## Exercise instructions
Retype, exactly and with nothing added, the lines from the one showing "L:Y92D is shown with W29 and Q30." through the final line of the material. Omit pictures.

## Given information
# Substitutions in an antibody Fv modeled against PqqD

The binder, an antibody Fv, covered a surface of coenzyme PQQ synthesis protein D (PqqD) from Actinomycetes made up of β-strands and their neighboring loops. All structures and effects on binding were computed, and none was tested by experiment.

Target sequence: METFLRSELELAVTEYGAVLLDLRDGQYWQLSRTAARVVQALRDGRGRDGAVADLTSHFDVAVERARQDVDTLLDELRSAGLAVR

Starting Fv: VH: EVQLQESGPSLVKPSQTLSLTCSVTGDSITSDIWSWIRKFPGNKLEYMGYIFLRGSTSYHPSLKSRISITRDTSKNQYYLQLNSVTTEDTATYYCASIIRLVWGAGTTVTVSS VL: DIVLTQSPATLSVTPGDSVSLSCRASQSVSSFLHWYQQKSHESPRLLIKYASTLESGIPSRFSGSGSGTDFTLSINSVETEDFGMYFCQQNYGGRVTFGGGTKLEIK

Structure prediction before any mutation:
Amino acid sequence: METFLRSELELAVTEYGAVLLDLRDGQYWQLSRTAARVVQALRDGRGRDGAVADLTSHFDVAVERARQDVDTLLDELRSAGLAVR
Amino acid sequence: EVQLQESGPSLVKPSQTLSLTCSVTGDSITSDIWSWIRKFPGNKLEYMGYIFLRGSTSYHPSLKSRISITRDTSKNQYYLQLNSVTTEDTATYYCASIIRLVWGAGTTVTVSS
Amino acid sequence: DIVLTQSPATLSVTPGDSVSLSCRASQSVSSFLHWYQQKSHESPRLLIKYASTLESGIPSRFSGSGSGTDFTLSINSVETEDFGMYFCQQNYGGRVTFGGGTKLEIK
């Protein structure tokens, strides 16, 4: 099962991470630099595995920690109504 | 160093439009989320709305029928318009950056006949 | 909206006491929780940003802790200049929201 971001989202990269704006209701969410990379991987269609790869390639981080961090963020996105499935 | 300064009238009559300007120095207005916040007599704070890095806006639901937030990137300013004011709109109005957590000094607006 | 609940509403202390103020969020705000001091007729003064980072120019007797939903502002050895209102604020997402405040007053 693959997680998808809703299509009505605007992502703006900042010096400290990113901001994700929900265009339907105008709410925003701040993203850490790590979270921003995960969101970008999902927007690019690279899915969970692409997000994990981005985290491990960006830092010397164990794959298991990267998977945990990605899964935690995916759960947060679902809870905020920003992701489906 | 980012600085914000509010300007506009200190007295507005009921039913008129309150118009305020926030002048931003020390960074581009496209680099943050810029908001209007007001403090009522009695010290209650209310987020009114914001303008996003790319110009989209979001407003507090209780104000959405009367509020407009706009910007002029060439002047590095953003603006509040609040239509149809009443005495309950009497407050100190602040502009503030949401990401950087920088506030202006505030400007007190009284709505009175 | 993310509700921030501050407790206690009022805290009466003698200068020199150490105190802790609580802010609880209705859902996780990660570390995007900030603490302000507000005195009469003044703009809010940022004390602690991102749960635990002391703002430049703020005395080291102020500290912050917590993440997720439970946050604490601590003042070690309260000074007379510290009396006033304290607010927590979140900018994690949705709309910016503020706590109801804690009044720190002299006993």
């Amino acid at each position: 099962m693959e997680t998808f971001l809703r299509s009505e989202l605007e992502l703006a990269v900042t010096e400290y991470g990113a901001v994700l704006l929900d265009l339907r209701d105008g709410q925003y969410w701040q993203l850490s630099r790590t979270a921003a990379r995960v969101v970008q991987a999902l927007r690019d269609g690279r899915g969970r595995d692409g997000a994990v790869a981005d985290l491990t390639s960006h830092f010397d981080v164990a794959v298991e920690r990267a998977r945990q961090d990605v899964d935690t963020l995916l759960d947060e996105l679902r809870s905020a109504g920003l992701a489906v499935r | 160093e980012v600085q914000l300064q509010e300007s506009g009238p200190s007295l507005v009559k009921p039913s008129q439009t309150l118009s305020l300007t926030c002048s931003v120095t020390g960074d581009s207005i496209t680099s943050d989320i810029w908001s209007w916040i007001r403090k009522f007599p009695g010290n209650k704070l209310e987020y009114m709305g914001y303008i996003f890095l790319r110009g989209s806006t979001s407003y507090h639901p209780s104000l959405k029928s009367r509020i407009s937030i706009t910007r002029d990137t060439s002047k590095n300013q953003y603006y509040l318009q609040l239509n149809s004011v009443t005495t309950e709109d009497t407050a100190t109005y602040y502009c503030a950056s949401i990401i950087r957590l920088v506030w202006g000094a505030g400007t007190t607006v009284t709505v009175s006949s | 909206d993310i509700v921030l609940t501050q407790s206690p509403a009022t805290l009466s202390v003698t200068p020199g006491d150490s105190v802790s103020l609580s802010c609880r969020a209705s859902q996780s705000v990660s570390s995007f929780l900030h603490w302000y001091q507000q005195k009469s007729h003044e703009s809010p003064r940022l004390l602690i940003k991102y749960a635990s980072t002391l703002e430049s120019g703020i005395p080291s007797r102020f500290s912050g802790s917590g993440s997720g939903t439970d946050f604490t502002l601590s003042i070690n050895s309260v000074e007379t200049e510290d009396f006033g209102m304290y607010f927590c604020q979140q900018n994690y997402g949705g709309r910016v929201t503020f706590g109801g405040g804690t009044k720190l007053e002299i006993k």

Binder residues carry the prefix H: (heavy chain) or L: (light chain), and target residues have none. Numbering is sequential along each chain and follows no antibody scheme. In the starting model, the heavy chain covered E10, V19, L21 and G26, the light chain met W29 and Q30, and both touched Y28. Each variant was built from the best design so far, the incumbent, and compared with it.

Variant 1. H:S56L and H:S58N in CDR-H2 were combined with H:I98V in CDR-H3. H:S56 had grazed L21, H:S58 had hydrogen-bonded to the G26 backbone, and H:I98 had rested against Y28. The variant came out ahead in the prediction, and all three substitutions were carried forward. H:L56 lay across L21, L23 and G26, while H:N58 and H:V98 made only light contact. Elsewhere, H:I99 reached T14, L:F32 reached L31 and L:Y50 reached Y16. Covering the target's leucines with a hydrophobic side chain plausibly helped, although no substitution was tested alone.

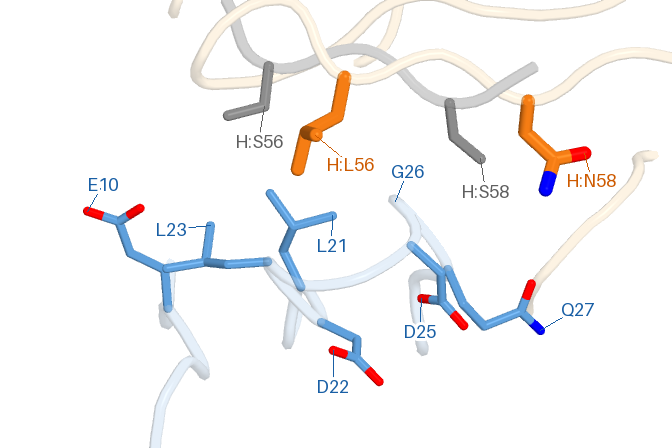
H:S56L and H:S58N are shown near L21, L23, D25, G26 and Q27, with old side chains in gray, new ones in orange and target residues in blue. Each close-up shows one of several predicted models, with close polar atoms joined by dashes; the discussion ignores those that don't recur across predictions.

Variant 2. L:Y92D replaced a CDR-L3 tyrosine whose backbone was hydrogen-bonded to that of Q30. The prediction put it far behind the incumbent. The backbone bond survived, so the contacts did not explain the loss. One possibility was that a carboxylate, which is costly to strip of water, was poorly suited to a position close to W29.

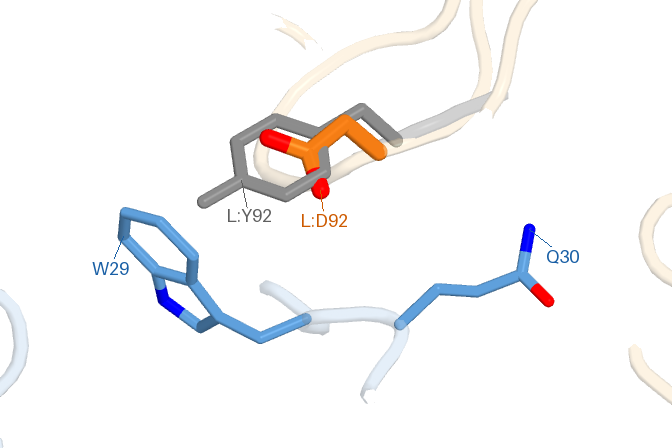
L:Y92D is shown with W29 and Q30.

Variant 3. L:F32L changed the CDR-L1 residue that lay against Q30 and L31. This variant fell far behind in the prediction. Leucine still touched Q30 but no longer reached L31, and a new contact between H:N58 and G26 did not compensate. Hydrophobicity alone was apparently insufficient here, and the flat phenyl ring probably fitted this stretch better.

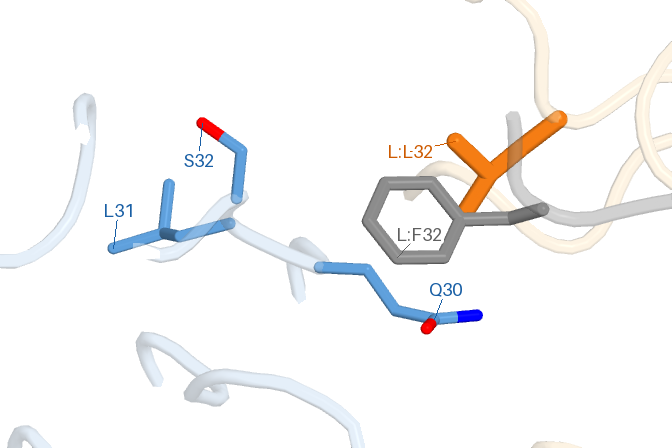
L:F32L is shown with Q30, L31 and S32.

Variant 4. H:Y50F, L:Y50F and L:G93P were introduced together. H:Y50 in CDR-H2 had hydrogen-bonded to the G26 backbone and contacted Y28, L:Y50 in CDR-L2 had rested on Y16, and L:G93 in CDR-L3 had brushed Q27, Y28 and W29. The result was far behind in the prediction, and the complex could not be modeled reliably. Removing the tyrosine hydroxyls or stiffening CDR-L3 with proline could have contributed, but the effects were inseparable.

## Answer to the problem
L:Y92D is shown with W29 and Q30.

Variant 3. L:F32L changed the CDR-L1 residue that lay against Q30 and L31. This variant fell far behind in the prediction. Leucine still touched Q30 but no longer reached L31, and a new contact between H:N58 and G26 did not compensate. Hydrophobicity alone was apparently insufficient here, and the flat phenyl ring probably fitted this stretch better.

L:F32L is shown with Q30, L31 and S32.

Variant 4. H:Y50F, L:Y50F and L:G93P were introduced together. H:Y50 in CDR-H2 had hydrogen-bonded to the G26 backbone and contacted Y28, L:Y50 in CDR-L2 had rested on Y16, and L:G93 in CDR-L3 had brushed Q27, Y28 and W29. The result was far behind in the prediction, and the complex could not be modeled reliably. Removing the tyrosine hydroxyls or stiffening CDR-L3 with proline could have contributed, but the effects were inseparable.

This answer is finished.